Give the data again exactly, without its images.

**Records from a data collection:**
━━━━━━━━━━

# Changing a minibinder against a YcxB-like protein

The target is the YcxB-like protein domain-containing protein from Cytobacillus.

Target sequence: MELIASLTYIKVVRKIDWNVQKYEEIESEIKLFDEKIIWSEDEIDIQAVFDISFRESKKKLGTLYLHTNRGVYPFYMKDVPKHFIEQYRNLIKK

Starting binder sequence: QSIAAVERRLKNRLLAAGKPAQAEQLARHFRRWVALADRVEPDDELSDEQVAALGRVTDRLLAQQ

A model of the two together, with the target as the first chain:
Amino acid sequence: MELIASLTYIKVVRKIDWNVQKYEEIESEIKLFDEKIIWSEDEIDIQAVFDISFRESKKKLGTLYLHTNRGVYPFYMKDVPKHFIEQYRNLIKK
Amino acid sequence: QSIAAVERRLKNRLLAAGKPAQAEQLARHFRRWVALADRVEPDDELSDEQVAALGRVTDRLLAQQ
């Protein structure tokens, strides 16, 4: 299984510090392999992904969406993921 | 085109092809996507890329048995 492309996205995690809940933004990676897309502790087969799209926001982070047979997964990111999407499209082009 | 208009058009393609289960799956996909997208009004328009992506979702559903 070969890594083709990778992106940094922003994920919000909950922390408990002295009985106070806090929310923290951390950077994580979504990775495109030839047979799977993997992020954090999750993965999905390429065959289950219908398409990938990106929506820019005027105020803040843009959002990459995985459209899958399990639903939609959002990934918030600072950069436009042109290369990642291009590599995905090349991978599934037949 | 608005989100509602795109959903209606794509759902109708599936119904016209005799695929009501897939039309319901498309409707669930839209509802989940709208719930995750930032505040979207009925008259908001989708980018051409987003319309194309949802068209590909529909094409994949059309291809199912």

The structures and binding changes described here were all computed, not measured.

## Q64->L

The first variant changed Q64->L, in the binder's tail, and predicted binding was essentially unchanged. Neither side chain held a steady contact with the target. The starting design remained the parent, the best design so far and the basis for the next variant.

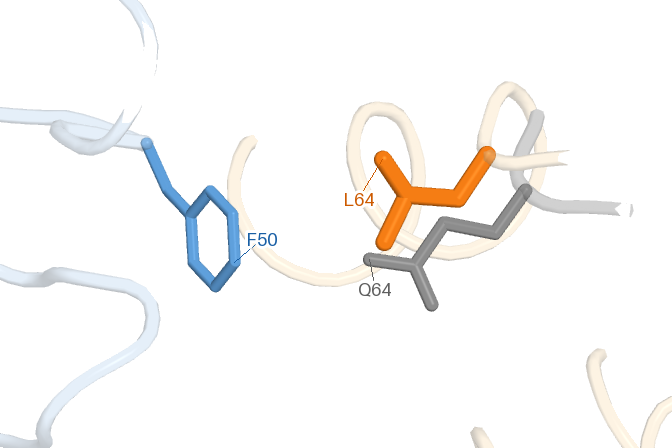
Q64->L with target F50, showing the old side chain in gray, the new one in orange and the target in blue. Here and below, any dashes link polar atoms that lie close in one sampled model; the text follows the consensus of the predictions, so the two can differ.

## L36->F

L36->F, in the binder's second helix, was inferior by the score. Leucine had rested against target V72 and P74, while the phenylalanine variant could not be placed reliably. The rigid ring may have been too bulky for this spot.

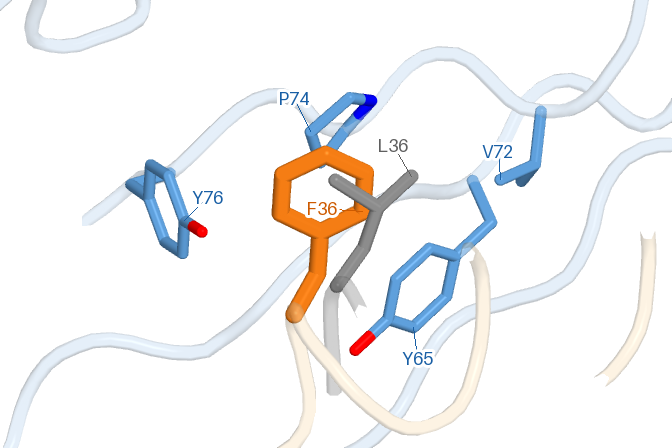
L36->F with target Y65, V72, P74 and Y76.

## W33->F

━━━━━━━━━━

**WRITTEN ANSWER:**
# Changing a minibinder against a YcxB-like protein

The target is the YcxB-like protein domain-containing protein from Cytobacillus.

Target sequence: MELIASLTYIKVVRKIDWNVQKYEEIESEIKLFDEKIIWSEDEIDIQAVFDISFRESKKKLGTLYLHTNRGVYPFYMKDVPKHFIEQYRNLIKK

Starting binder sequence: QSIAAVERRLKNRLLAAGKPAQAEQLARHFRRWVALADRVEPDDELSDEQVAALGRVTDRLLAQQ

A model of the two together, with the target as the first chain:
Amino acid sequence: MELIASLTYIKVVRKIDWNVQKYEEIESEIKLFDEKIIWSEDEIDIQAVFDISFRESKKKLGTLYLHTNRGVYPFYMKDVPKHFIEQYRNLIKK
Amino acid sequence: QSIAAVERRLKNRLLAAGKPAQAEQLARHFRRWVALADRVEPDDELSDEQVAALGRVTDRLLAQQ
């Protein structure tokens, strides 16, 4: 299984510090392999992904969406993921 | 085109092809996507890329048995 492309996205995690809940933004990676897309502790087969799209926001982070047979997964990111999407499209082009 | 208009058009393609289960799956996909997208009004328009992506979702559903 070969890594083709990778992106940094922003994920919000909950922390408990002295009985106070806090929310923290951390950077994580979504990775495109030839047979799977993997992020954090999750993965999905390429065959289950219908398409990938990106929506820019005027105020803040843009959002990459995985459209899958399990639903939609959002990934918030600072950069436009042109290369990642291009590599995905090349991978599934037949 | 608005989100509602795109959903209606794509759902109708599936119904016209005799695929009501897939039309319901498309409707669930839209509802989940709208719930995750930032505040979207009925008259908001989708980018051409987003319309194309949802068209590909529909094409994949059309291809199912």

The structures and binding changes described here were all computed, not measured.

## Q64->L

The first variant changed Q64->L, in the binder's tail, and predicted binding was essentially unchanged. Neither side chain held a steady contact with the target. The starting design remained the parent, the best design so far and the basis for the next variant.

Q64->L with target F50, showing the old side chain in gray, the new one in orange and the target in blue. Here and below, any dashes link polar atoms that lie close in one sampled model; the text follows the consensus of the predictions, so the two can differ.

## L36->F

L36->F, in the binder's second helix, was inferior by the score. Leucine had rested against target V72 and P74, while the phenylalanine variant could not be placed reliably. The rigid ring may have been too bulky for this spot.

L36->F with target Y65, V72, P74 and Y76.

## W33->F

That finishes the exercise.